- _Data for the task_
'''

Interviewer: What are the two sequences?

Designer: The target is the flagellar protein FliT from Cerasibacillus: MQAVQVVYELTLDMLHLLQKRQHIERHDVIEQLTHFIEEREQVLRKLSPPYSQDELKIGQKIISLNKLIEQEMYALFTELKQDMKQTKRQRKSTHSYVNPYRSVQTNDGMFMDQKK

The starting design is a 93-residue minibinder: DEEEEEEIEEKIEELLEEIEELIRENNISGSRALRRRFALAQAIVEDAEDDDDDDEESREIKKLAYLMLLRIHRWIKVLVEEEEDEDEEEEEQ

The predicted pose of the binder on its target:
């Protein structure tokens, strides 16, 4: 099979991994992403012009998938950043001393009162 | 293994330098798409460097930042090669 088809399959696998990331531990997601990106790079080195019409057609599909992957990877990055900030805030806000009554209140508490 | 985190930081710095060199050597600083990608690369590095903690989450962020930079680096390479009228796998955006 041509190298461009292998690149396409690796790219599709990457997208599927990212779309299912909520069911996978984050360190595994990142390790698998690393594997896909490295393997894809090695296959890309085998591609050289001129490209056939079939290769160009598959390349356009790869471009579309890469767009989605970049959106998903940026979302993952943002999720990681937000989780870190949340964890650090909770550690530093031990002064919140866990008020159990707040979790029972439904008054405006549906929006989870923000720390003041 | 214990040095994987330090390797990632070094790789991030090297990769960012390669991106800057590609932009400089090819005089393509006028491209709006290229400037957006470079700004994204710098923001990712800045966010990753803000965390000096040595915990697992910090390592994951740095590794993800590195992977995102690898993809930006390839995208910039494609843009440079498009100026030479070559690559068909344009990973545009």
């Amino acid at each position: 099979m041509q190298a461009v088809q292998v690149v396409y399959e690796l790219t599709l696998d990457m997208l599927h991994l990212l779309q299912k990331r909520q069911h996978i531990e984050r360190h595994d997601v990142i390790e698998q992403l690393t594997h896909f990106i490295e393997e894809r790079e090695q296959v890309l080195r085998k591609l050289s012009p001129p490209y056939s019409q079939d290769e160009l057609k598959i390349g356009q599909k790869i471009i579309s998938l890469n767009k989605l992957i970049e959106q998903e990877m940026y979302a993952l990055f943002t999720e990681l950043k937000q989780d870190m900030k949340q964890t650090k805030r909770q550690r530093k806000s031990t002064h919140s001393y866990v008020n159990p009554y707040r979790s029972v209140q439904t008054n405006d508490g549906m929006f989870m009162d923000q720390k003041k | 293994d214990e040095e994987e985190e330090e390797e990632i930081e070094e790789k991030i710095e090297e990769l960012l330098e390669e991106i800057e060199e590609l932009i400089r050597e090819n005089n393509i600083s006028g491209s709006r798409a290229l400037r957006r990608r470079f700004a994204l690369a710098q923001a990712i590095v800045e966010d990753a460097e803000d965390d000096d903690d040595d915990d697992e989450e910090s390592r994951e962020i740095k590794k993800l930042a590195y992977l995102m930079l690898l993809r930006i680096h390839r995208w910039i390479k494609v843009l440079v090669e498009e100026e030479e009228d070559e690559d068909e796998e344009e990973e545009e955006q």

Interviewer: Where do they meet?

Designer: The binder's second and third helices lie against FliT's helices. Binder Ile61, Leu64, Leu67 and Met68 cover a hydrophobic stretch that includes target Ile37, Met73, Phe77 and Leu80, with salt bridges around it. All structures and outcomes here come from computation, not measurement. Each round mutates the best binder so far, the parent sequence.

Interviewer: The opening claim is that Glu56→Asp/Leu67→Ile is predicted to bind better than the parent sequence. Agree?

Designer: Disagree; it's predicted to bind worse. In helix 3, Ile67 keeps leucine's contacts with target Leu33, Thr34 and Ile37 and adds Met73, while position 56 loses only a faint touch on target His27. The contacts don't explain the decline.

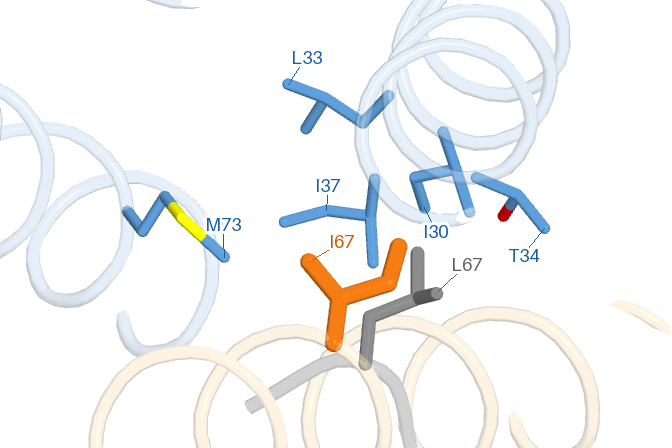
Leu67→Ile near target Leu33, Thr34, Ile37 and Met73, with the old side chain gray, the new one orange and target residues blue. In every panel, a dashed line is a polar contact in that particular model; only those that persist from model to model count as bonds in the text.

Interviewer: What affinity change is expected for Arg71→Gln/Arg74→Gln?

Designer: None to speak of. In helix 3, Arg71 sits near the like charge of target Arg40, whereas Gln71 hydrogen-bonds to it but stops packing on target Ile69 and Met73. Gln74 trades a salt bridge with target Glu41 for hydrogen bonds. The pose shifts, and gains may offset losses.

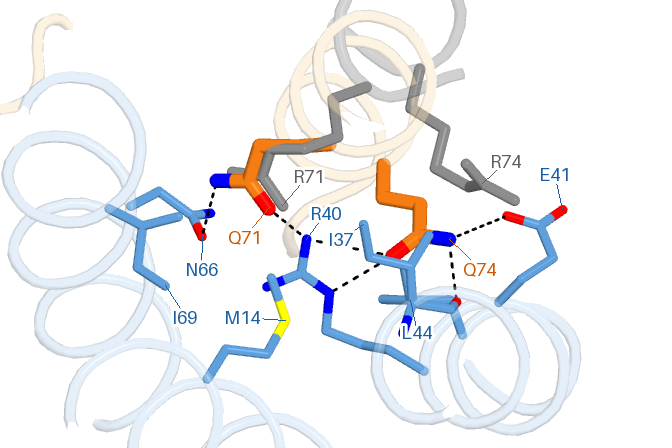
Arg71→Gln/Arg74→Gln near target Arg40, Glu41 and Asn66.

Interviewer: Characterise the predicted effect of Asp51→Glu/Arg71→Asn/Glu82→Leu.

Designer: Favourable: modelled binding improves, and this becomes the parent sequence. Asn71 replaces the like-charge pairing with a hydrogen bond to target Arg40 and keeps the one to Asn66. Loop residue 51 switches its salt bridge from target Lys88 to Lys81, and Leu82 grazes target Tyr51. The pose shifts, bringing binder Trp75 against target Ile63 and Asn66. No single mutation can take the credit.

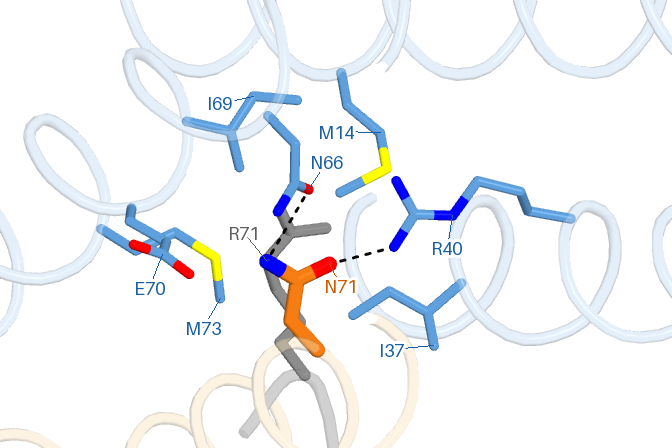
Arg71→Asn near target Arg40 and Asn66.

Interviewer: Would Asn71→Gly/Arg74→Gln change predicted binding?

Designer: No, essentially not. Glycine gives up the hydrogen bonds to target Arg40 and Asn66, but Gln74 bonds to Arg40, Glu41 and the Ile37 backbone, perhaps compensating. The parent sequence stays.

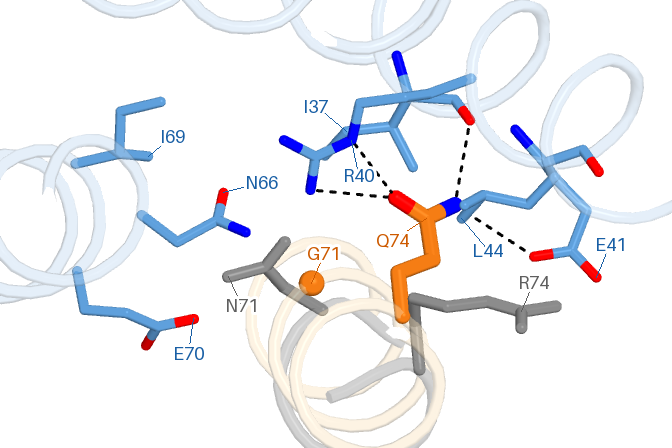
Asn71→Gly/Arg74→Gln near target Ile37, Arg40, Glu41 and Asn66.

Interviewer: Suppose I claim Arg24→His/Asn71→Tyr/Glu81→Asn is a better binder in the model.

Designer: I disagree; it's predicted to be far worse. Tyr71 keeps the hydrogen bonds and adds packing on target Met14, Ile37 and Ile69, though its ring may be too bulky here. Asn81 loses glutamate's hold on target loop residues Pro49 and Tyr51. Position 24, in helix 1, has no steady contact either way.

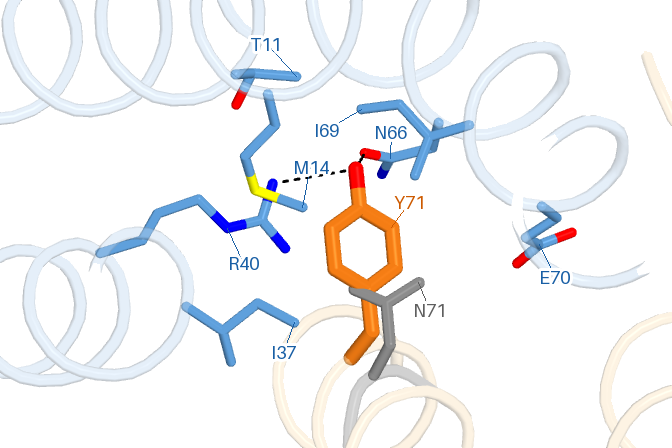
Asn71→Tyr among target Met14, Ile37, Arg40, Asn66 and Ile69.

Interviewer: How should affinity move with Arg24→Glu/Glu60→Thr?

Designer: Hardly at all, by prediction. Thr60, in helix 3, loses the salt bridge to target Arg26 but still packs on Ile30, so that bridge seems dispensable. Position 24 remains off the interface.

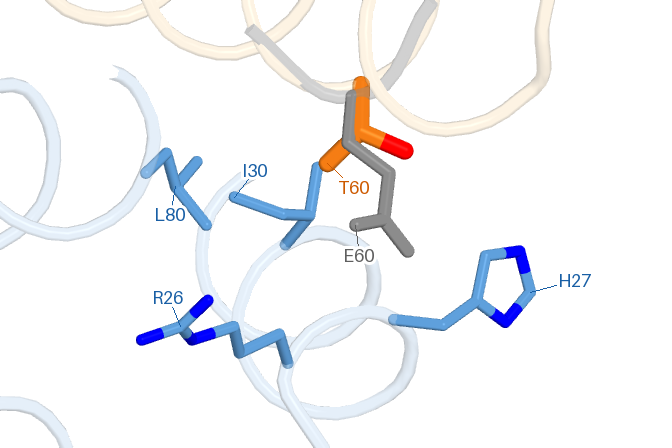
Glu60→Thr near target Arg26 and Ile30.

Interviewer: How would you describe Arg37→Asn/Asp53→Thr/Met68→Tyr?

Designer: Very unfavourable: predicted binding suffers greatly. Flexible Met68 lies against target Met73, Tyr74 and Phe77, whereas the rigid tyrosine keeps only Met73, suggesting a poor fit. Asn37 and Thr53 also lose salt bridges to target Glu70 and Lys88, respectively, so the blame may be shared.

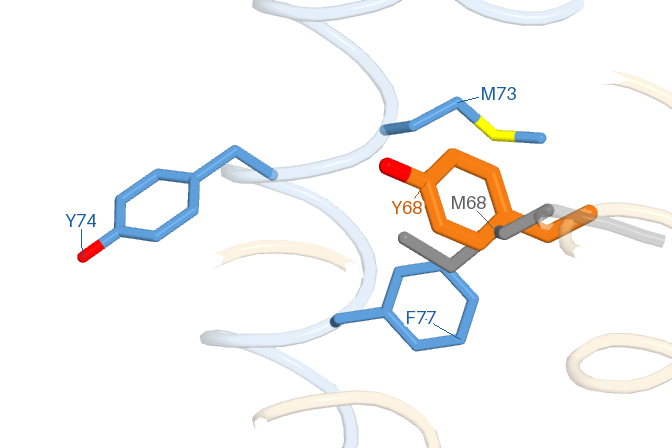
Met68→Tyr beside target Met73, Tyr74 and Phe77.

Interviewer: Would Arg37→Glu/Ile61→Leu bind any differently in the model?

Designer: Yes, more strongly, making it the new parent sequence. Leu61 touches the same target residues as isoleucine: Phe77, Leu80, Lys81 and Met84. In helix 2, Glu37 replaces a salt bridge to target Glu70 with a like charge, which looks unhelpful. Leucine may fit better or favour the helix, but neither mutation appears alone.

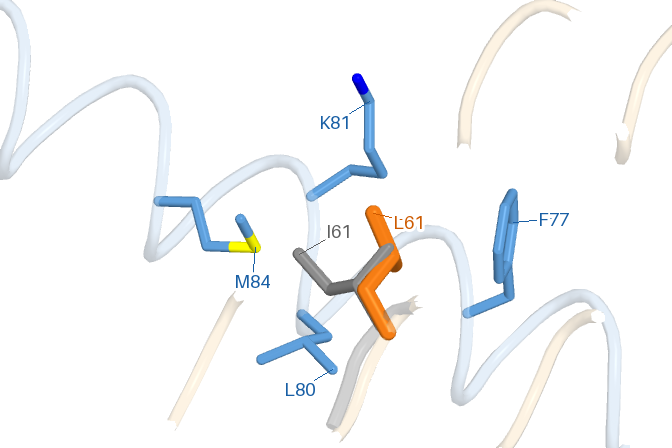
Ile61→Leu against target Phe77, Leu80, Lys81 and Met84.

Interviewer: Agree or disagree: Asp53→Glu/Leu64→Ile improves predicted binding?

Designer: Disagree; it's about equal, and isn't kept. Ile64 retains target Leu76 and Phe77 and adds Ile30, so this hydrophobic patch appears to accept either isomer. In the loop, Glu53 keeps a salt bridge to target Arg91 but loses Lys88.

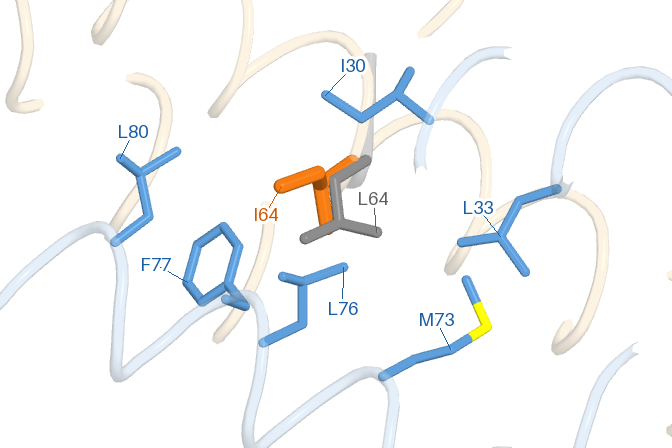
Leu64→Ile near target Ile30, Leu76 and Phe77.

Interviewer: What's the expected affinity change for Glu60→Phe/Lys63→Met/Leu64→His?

'''

Starting at the first line of the entries above, please extract each line up to and including the line with "The predicted pose", unchanged, and add nothing.

- _Worked solution_
Interviewer: What are the two sequences?

Designer: The target is the flagellar protein FliT from Cerasibacillus: MQAVQVVYELTLDMLHLLQKRQHIERHDVIEQLTHFIEEREQVLRKLSPPYSQDELKIGQKIISLNKLIEQEMYALFTELKQDMKQTKRQRKSTHSYVNPYRSVQTNDGMFMDQKK

The starting design is a 93-residue minibinder: DEEEEEEIEEKIEELLEEIEELIRENNISGSRALRRRFALAQAIVEDAEDDDDDDEESREIKKLAYLMLLRIHRWIKVLVEEEEDEDEEEEEQ

The predicted pose of the binder on its target:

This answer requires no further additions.